*** Opening of Exercise data ***

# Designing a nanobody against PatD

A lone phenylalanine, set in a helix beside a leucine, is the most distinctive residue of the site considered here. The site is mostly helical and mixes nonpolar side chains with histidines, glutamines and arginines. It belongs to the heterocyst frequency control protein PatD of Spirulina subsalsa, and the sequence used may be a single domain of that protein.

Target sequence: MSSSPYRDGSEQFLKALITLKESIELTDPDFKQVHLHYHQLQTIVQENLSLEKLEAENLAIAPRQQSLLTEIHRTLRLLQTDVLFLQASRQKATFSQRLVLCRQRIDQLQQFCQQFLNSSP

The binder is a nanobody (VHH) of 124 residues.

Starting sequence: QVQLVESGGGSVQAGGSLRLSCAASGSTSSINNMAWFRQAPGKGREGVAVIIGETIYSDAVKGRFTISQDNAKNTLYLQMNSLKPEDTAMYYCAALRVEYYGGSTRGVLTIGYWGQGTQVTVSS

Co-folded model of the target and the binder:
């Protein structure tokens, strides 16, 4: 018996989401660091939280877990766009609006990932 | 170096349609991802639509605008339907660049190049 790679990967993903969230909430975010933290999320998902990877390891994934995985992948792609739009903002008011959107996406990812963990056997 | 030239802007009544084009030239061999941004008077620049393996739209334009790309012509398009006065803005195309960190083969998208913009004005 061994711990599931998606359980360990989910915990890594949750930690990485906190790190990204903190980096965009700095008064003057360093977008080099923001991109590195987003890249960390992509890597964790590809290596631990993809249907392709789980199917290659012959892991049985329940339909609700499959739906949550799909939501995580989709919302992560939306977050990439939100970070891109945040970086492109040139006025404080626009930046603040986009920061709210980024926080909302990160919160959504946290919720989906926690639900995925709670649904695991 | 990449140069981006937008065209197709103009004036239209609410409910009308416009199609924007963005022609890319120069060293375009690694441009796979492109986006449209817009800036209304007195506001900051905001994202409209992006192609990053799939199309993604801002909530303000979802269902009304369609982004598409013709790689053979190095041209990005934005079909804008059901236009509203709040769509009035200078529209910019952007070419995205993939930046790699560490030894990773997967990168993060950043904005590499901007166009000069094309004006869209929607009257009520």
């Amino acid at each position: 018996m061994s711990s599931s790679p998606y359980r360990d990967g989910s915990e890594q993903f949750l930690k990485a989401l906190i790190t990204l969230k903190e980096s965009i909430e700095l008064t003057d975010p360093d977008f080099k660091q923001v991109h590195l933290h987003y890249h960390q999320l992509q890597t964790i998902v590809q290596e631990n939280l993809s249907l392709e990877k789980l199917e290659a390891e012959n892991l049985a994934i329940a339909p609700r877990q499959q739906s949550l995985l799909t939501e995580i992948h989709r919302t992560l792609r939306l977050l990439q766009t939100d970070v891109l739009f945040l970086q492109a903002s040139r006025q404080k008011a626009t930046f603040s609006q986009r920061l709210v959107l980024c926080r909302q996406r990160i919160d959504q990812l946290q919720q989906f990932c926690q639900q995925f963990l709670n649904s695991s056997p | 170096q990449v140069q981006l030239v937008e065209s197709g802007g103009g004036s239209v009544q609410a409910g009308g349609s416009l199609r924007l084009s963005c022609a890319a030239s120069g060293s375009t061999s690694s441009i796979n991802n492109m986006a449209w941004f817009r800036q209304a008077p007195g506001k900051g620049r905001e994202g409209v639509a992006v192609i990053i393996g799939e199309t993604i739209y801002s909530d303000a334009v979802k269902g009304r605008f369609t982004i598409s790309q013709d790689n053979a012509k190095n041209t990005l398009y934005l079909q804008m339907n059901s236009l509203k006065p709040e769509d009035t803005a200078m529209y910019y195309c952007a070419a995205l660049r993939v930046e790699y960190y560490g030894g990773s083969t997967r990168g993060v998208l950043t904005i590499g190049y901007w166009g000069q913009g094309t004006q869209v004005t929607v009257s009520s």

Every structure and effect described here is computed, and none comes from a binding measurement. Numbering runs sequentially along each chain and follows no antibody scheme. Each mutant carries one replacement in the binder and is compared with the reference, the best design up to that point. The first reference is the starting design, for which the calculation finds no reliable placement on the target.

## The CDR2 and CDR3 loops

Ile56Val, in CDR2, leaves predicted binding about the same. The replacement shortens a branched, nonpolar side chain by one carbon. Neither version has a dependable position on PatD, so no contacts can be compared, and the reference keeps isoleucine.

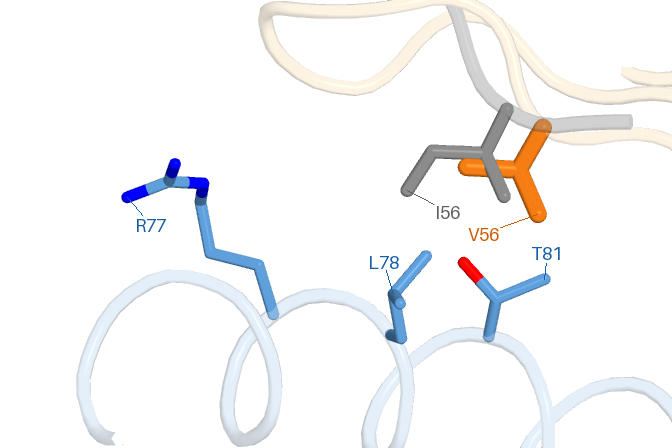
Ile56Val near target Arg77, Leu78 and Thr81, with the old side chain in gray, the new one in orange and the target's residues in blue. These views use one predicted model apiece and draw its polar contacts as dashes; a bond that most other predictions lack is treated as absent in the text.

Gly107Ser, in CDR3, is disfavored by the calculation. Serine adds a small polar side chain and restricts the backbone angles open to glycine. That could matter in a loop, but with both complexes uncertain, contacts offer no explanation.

*** Close of Exercise data ***

What you should do -
Above are the records; copy them exactly without the pictures.

Result for this task -
# Designing a nanobody against PatD

A lone phenylalanine, set in a helix beside a leucine, is the most distinctive residue of the site considered here. The site is mostly helical and mixes nonpolar side chains with histidines, glutamines and arginines. It belongs to the heterocyst frequency control protein PatD of Spirulina subsalsa, and the sequence used may be a single domain of that protein.

Target sequence: MSSSPYRDGSEQFLKALITLKESIELTDPDFKQVHLHYHQLQTIVQENLSLEKLEAENLAIAPRQQSLLTEIHRTLRLLQTDVLFLQASRQKATFSQRLVLCRQRIDQLQQFCQQFLNSSP

The binder is a nanobody (VHH) of 124 residues.

Starting sequence: QVQLVESGGGSVQAGGSLRLSCAASGSTSSINNMAWFRQAPGKGREGVAVIIGETIYSDAVKGRFTISQDNAKNTLYLQMNSLKPEDTAMYYCAALRVEYYGGSTRGVLTIGYWGQGTQVTVSS

Co-folded model of the target and the binder:
């Protein structure tokens, strides 16, 4: 018996989401660091939280877990766009609006990932 | 170096349609991802639509605008339907660049190049 790679990967993903969230909430975010933290999320998902990877390891994934995985992948792609739009903002008011959107996406990812963990056997 | 030239802007009544084009030239061999941004008077620049393996739209334009790309012509398009006065803005195309960190083969998208913009004005 061994711990599931998606359980360990989910915990890594949750930690990485906190790190990204903190980096965009700095008064003057360093977008080099923001991109590195987003890249960390992509890597964790590809290596631990993809249907392709789980199917290659012959892991049985329940339909609700499959739906949550799909939501995580989709919302992560939306977050990439939100970070891109945040970086492109040139006025404080626009930046603040986009920061709210980024926080909302990160919160959504946290919720989906926690639900995925709670649904695991 | 990449140069981006937008065209197709103009004036239209609410409910009308416009199609924007963005022609890319120069060293375009690694441009796979492109986006449209817009800036209304007195506001900051905001994202409209992006192609990053799939199309993604801002909530303000979802269902009304369609982004598409013709790689053979190095041209990005934005079909804008059901236009509203709040769509009035200078529209910019952007070419995205993939930046790699560490030894990773997967990168993060950043904005590499901007166009000069094309004006869209929607009257009520």
């Amino acid at each position: 018996m061994s711990s599931s790679p998606y359980r360990d990967g989910s915990e890594q993903f949750l930690k990485a989401l906190i790190t990204l969230k903190e980096s965009i909430e700095l008064t003057d975010p360093d977008f080099k660091q923001v991109h590195l933290h987003y890249h960390q999320l992509q890597t964790i998902v590809q290596e631990n939280l993809s249907l392709e990877k789980l199917e290659a390891e012959n892991l049985a994934i329940a339909p609700r877990q499959q739906s949550l995985l799909t939501e995580i992948h989709r919302t992560l792609r939306l977050l990439q766009t939100d970070v891109l739009f945040l970086q492109a903002s040139r006025q404080k008011a626009t930046f603040s609006q986009r920061l709210v959107l980024c926080r909302q996406r990160i919160d959504q990812l946290q919720q989906f990932c926690q639900q995925f963990l709670n649904s695991s056997p | 170096q990449v140069q981006l030239v937008e065209s197709g802007g103009g004036s239209v009544q609410a409910g009308g349609s416009l199609r924007l084009s963005c022609a890319a030239s120069g060293s375009t061999s690694s441009i796979n991802n492109m986006a449209w941004f817009r800036q209304a008077p007195g506001k900051g620049r905001e994202g409209v639509a992006v192609i990053i393996g799939e199309t993604i739209y801002s909530d303000a334009v979802k269902g009304r605008f369609t982004i598409s790309q013709d790689n053979a012509k190095n041209t990005l398009y934005l079909q804008m339907n059901s236009l509203k006065p709040e769509d009035t803005a200078m529209y910019y195309c952007a070419a995205l660049r993939v930046e790699y960190y560490g030894g990773s083969t997967r990168g993060v998208l950043t904005i590499g190049y901007w166009g000069q913009g094309t004006q869209v004005t929607v009257s009520s």

Every structure and effect described here is computed, and none comes from a binding measurement. Numbering runs sequentially along each chain and follows no antibody scheme. Each mutant carries one replacement in the binder and is compared with the reference, the best design up to that point. The first reference is the starting design, for which the calculation finds no reliable placement on the target.

## The CDR2 and CDR3 loops

Ile56Val, in CDR2, leaves predicted binding about the same. The replacement shortens a branched, nonpolar side chain by one carbon. Neither version has a dependable position on PatD, so no contacts can be compared, and the reference keeps isoleucine.

Ile56Val near target Arg77, Leu78 and Thr81, with the old side chain in gray, the new one in orange and the target's residues in blue. These views use one predicted model apiece and draw its polar contacts as dashes; a bond that most other predictions lack is treated as absent in the text.

Gly107Ser, in CDR3, is disfavored by the calculation. Serine adds a small polar side chain and restricts the backbone angles open to glycine. That could matter in a loop, but with both complexes uncertain, contacts offer no explanation.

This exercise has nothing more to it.